The movie itself, though, remains a terrific prison-break thriller. Like some other Siegel movies, it’s somehow both quietly procedural and taut with tension (there’s hardly any dialogue in the final break-out sequence), full of clear, unfussy characterizations and compositions. In this particular case, there’s something elemental in its refusal to consider much action beyond the prison walls, a setting that calls back to a quarter-century earlier in Siegel’s career, when he made the black-and-white prison noir Riot in Cell Block 11. If anything, despite releasing at a far more permissive time, Alcatraz is less brutal in its violence than the earlier picture; its one gory moment is a self-mutilation made in protest and despair.

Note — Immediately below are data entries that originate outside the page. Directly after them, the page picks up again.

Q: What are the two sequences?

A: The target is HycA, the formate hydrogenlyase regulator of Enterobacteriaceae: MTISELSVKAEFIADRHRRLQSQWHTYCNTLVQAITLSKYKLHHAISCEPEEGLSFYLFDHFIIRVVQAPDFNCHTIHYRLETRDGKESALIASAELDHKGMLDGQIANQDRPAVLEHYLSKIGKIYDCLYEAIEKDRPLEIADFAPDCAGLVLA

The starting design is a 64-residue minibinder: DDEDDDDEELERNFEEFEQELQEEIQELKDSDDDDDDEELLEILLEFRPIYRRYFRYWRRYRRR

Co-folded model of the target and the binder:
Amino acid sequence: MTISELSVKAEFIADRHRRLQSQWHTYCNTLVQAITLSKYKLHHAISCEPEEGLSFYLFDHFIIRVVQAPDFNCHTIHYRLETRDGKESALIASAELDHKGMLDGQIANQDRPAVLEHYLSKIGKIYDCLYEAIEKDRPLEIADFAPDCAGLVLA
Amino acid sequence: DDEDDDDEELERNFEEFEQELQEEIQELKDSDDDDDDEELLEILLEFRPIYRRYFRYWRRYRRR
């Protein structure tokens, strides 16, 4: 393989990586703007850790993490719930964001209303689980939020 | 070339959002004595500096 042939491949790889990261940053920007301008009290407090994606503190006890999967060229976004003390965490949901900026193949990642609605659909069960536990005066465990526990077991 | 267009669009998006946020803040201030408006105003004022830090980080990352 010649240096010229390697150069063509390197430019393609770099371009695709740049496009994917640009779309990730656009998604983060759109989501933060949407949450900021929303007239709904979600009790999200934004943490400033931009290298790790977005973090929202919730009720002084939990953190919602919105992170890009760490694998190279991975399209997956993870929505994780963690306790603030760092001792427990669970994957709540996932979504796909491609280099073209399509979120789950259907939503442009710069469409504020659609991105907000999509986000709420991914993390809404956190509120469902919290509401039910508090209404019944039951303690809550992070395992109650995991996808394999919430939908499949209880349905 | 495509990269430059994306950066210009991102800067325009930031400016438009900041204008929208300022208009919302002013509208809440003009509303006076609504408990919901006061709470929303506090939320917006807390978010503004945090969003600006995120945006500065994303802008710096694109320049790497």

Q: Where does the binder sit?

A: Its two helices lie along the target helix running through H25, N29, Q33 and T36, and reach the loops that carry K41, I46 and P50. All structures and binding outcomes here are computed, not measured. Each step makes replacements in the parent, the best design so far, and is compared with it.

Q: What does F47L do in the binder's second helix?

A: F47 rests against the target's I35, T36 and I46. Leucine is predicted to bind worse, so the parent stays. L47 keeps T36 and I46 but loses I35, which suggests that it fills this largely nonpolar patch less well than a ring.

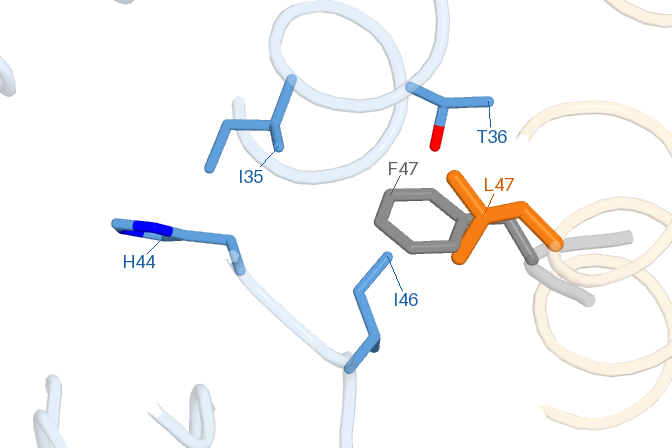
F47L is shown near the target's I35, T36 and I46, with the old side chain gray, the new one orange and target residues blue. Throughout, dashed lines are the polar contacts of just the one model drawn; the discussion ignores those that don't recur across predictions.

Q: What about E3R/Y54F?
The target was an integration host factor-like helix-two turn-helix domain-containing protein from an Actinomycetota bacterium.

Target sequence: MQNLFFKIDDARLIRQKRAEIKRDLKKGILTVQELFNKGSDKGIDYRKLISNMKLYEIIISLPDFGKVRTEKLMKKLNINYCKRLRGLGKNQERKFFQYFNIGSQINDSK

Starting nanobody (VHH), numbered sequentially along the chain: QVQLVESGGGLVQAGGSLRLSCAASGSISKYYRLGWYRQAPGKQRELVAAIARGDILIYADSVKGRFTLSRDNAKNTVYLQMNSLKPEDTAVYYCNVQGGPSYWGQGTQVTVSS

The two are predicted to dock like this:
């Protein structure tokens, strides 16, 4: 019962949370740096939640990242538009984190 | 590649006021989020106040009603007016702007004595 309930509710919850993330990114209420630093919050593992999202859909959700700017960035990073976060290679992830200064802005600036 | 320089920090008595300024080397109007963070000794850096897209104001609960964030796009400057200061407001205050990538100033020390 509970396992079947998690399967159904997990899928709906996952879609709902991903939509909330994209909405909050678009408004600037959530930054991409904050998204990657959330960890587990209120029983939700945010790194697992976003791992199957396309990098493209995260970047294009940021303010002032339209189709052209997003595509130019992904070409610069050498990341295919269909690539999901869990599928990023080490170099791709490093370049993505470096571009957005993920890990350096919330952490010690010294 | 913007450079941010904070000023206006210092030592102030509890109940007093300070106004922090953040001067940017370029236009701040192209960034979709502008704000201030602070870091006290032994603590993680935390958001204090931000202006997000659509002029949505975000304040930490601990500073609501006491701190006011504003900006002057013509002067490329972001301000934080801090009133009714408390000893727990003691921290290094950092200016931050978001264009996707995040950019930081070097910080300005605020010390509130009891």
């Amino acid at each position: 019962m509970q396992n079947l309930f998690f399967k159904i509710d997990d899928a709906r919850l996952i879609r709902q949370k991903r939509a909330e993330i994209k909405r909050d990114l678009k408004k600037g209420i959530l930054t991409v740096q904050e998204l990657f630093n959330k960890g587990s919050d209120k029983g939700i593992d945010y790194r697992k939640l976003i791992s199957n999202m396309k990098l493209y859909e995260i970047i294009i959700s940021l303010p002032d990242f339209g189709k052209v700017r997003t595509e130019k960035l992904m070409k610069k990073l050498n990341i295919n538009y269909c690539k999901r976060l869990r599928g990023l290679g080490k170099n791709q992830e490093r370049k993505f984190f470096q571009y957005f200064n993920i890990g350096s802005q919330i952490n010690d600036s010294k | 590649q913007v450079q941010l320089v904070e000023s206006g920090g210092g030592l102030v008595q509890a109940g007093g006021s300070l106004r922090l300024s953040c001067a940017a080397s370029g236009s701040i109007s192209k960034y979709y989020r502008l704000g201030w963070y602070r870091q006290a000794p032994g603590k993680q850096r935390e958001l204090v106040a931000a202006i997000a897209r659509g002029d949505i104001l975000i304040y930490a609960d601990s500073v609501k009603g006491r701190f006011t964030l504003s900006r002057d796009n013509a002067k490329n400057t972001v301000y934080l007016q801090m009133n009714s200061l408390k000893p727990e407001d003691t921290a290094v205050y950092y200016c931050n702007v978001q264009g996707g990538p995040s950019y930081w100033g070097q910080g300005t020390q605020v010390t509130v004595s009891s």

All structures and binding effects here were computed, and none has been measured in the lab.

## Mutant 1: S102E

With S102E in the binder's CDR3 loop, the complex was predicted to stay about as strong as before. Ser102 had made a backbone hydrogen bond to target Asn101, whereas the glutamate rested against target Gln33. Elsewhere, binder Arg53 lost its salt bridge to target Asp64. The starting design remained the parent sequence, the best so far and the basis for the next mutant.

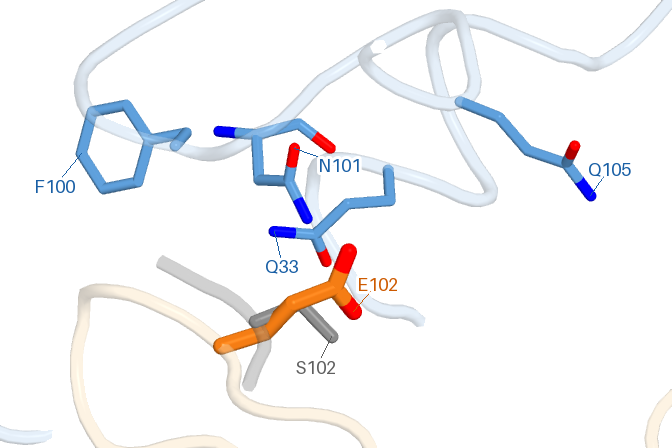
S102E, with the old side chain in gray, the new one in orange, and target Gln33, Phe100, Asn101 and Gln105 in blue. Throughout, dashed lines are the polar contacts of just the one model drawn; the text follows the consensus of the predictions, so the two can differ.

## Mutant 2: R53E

Indeed, apart from one token threat from a creep who Eastwood dispatches, not much is done to pump up the criminal bona fides of the inmates. Tying to Birdman of Alcatraz, which was made around the time this movie is set, Escape makes it clear that at least some of these people have been transferred here punitively after beginning their sentences elsewhere, letting the prison’s reputation precede it. That is to say, it’s more threat than necessity. One inmate is there because he drove a stolen car across state lines, a technicality that turned his repeat transgression federal. Eastwood’s Frank Morris is better-known for escaping other prisons than for any particularly nasty crimes against his fellow man.

Even the escape plan itself is depicted as more of a precautionary measure. While other inmates are shown to be mistreated by a prison administration that removes small but lifesaving privileges for petty reasons, Frank and his old friends the Anglin brothers (Jack Thibeau and a young Fred Ward) want to break out mainly because they see an opportunity to avoid being subjected to a lifetime of prison drudgery, where any efforts to better themselves are treated as incidental at best. They’re not in any immediate danger from some collection of worst-of-the-worst hardened criminals, or even relentless cruelty from the guards; they’re staring down the inherent inhumanity of prison itself.

It’s strange, then, that anyone whose images are clearly formed more from common cultural misconceptions and paranoia more than any genuine expertise would look at Alcatraz as a symbol of law enforcement at its finest. These movies all make it more of a physical or mental gauntlet than a marvel of criminal containment; that’s even true of The Rock, the only one of the three not to turn specifically sympathy for Alcatraz prisoners over their captors. And Sean Connery’s character is, of course, an ex-prisoner, designated by the movie’s rewritten history as the “only man” to escape Alcatraz. Even then, he’s been duly recaptured, then re-imprisoned without trial. Michael Bay’s politics are like a funhouse-mirror warping of Eastwood and Siegel’s institution-skeptical, vaguely libertarian, yet often community-minded leanings; he loves flouting authority while also insisting that individual might makes right. (We’re essentially prompted to feel that Connery’s John Patrick Mason deserves freedom because he’s the best, not because he was illegally held for decades.)

In real life, no one is sure what happened to the three prisoners who did break out of Alcatraz, inspiring the Eastwood movie; the initial assumption that they drowned in the bay has been challenged, and the film plays up the ambiguity, strongly implying that they may have made it out. The prison itself was closed because of the enormous cost of maintaining an island prison, not because of the recent escape, but those two facts together do feel extra-symbolic: If the main takeaway from the expensive maintenance Alcatraz was the impossibility of escape, and three guys may have successfully escaped, then, well, what’s all that money for? Ultimately, perhaps it makes more sense as a movie set than as one more functioning prison in an incarceration-addicted country. Trump may see the island as a symbol, but all three movies in the Alcatraz trilogy make it pretty clear that it’s not the symbol in his head.